Hanté par le souvenir du vieux d’Épernon, «mon héros» ne se contentait pas des griefs que lui fournissait Versailles. Il s’appliquait aussi à faire naître les occasions, recourant, quand il ne trouvait pas mieux, à des chicanes de procédure. Il découvre, un jour, que la Grand’Chambre a statué dans une affaire qui n’a point été soumise au premier degré de juridiction... Vite, il défère l’arrêt au Conseil, le fait casser et obtient—sanglante injure!—qu’on ordonne la restitution des épices... Richelieu n’avait pas eu la main heureuse. Le litige, dont le Parlement s’était constitué l’arbitre, présentait des complications d’un ordre tel que les magistrats inférieurs avaient reculé devant la tâche. Loin de se plaindre, les parties se félicitaient d’une solution aussi rapide, et même celle qui avait succombé se déclarait prête à acquitter les frais, bien que la décision du Conseil l’en déchargeât... L’intendant en fut réduit à témoigner en faveur de Messieurs. Ils s’étaient, affirma-t-il, conformés à l’usage et avaient agi dans l’intérêt de la justice: il fallait se hâter, en leur donnant satisfaction, de clôturer cette regrettable affaire[323].

Les parlementaires, de leur côté, ne s’en tiennent pas à la défensive. Ils attaquent avec vigueur, livrant sous main au public leurs décisions les plus acerbes[324]. Tantôt, ils tonnent contre les lettres de cachet et proclament le principe de la liberté individuelle. Tantôt, rappelant d’anciennes prescriptions de police, ils prononcent de sévères arrêts contre le jeu[325]. Hier, ils lançaient de malicieuses allusions aux sociétaires du théâtre[326]; aujourd’hui, ils s’insurgent contre les enregistrements effectués l’épée au poing et les déclarent nuls, «comme destructifs des lois primitives de la monarchie et des constitutions fondamentales de l’État...» Bientôt, ils s’attaqueront au maréchal lui-même dans la personne de ses subordonnés les plus compromis. Le brigandage, en effet, règne dans tous les services.
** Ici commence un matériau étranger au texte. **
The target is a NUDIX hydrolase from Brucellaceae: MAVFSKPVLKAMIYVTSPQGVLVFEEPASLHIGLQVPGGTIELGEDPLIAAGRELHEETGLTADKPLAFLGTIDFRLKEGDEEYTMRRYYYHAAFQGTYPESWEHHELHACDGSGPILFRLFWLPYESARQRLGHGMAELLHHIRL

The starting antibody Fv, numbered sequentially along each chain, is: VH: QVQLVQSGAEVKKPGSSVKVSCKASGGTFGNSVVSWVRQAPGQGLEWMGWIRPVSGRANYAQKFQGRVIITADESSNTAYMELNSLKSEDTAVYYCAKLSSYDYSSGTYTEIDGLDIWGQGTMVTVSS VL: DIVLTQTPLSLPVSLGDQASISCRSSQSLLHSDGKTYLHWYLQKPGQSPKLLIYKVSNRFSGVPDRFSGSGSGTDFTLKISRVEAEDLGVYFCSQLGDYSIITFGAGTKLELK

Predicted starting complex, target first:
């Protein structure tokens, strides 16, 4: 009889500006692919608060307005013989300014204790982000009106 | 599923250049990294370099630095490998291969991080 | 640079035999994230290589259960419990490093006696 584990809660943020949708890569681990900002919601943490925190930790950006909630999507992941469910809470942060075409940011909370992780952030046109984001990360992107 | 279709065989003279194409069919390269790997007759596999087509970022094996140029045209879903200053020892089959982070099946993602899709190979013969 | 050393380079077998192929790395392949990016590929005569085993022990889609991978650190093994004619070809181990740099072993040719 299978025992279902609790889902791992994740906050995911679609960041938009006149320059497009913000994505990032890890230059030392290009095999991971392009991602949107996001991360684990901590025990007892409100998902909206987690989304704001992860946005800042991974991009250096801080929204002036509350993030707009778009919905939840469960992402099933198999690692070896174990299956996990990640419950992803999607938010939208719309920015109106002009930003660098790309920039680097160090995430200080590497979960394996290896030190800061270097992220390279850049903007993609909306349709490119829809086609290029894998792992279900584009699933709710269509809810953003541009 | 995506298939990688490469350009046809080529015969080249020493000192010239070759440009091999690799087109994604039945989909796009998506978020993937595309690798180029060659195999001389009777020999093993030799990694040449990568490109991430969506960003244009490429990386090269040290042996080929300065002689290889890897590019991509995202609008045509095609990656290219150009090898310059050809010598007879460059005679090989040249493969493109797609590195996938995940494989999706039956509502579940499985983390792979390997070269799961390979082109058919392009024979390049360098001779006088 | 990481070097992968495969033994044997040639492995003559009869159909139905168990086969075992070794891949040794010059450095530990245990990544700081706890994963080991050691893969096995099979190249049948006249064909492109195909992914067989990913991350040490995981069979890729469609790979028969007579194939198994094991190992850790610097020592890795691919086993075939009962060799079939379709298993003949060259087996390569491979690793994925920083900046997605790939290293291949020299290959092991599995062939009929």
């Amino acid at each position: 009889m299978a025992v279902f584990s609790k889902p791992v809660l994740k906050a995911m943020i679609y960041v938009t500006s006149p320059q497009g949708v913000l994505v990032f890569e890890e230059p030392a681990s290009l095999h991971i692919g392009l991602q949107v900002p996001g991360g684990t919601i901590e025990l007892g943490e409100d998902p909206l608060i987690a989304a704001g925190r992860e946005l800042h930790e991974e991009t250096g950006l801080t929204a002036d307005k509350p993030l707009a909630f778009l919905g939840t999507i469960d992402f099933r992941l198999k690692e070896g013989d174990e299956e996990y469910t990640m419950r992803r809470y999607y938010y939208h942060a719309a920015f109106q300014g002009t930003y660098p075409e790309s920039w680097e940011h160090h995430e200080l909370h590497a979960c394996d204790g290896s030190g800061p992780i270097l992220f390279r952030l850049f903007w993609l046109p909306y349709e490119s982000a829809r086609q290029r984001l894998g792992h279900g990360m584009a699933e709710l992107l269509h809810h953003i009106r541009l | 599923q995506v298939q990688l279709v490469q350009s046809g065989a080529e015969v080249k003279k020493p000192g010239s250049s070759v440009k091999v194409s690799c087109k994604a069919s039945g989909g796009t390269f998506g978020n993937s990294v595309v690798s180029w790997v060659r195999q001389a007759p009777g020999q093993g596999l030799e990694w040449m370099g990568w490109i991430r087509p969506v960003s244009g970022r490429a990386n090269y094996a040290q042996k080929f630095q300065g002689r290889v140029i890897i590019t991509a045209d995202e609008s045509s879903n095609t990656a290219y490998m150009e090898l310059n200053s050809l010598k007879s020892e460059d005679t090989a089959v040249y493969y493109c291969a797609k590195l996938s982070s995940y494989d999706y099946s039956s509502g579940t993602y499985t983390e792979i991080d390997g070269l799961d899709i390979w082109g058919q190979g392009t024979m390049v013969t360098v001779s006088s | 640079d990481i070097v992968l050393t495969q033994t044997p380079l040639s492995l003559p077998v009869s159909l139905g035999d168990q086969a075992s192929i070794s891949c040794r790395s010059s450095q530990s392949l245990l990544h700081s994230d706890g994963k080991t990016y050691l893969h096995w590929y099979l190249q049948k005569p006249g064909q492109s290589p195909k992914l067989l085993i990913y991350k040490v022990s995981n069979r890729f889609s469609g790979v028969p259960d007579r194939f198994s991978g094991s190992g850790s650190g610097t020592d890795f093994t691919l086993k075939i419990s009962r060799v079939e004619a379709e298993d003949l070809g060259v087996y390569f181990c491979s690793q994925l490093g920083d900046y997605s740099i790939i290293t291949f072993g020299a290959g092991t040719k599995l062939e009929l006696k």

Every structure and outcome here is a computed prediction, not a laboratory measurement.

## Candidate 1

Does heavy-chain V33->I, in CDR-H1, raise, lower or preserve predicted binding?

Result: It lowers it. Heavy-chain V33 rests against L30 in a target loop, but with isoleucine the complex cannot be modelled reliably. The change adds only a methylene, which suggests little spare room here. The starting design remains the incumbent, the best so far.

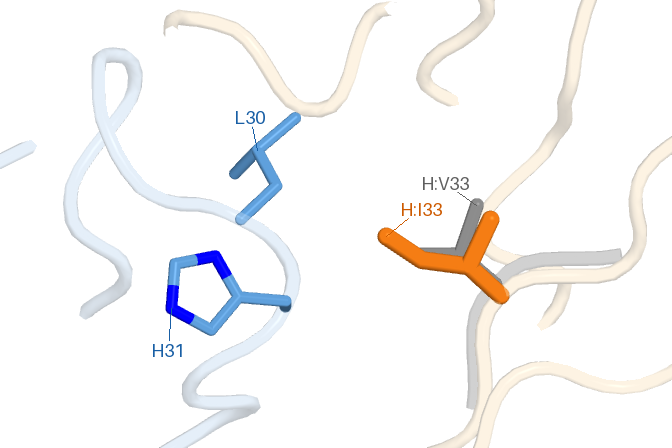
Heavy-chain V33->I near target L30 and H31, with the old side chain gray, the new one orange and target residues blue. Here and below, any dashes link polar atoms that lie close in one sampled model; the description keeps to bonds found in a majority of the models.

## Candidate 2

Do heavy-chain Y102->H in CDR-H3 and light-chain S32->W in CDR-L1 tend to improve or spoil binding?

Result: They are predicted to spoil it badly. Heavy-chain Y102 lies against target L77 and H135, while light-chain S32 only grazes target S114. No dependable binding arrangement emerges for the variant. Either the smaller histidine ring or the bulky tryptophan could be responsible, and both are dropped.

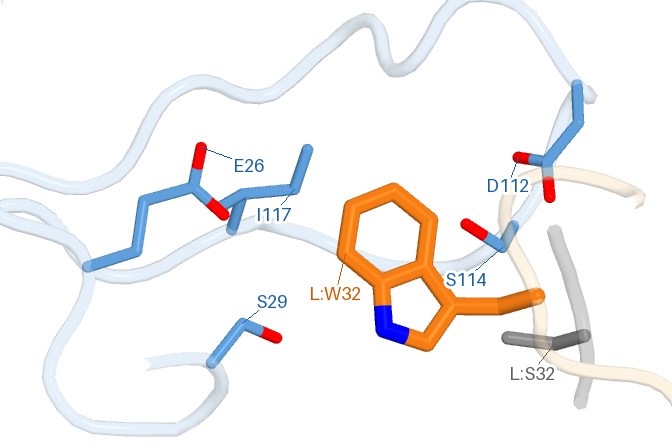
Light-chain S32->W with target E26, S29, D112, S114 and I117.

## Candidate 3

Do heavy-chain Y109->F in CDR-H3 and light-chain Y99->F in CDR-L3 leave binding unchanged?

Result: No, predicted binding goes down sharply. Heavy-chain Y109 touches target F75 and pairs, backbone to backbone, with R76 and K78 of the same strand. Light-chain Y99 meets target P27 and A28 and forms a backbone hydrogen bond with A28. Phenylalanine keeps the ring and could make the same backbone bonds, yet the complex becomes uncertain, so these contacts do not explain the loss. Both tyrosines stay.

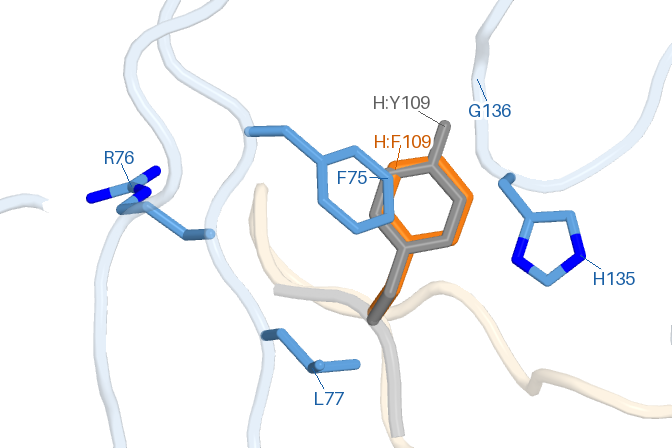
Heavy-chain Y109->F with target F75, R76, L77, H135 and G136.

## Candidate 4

Chacun pille impunément: le traitant rapace, les agents des douanes et des postes, les fermiers des greffes, les receveurs des tailles... Réduits à l’impuissance, les officiers municipaux ferment les yeux—quelques-uns même pêchent en eau trouble!—tandis que les magistrats des juridictions seigneuriales, par crainte ou déférence, laissent impunis malversations et attentats.

Dans ce désarroi général—après avoir sans succès représenté au roi «le cri de la misère de son peuple et son désespoir»[327]—le Parlement prenait une résolution qui procède de l’esprit révolutionnaire: il instituait, sous le titre de Bureau de la grande police, une Commission permanente chargée de rechercher les abus, de prévenir les vexations, de poursuivre les crimes[328]. Aussitôt, les plaintes d’affluer, les dépositions d’éclater vengeresses, les mesures réparatrices de se succéder. Vainement le gouverneur s’efforça-t-il d’accumuler les obstacles et de prendre sous son égide les prévaricateurs, l’effet produit n’en fut pas moins immense: la conscience publique se sentit soulagée...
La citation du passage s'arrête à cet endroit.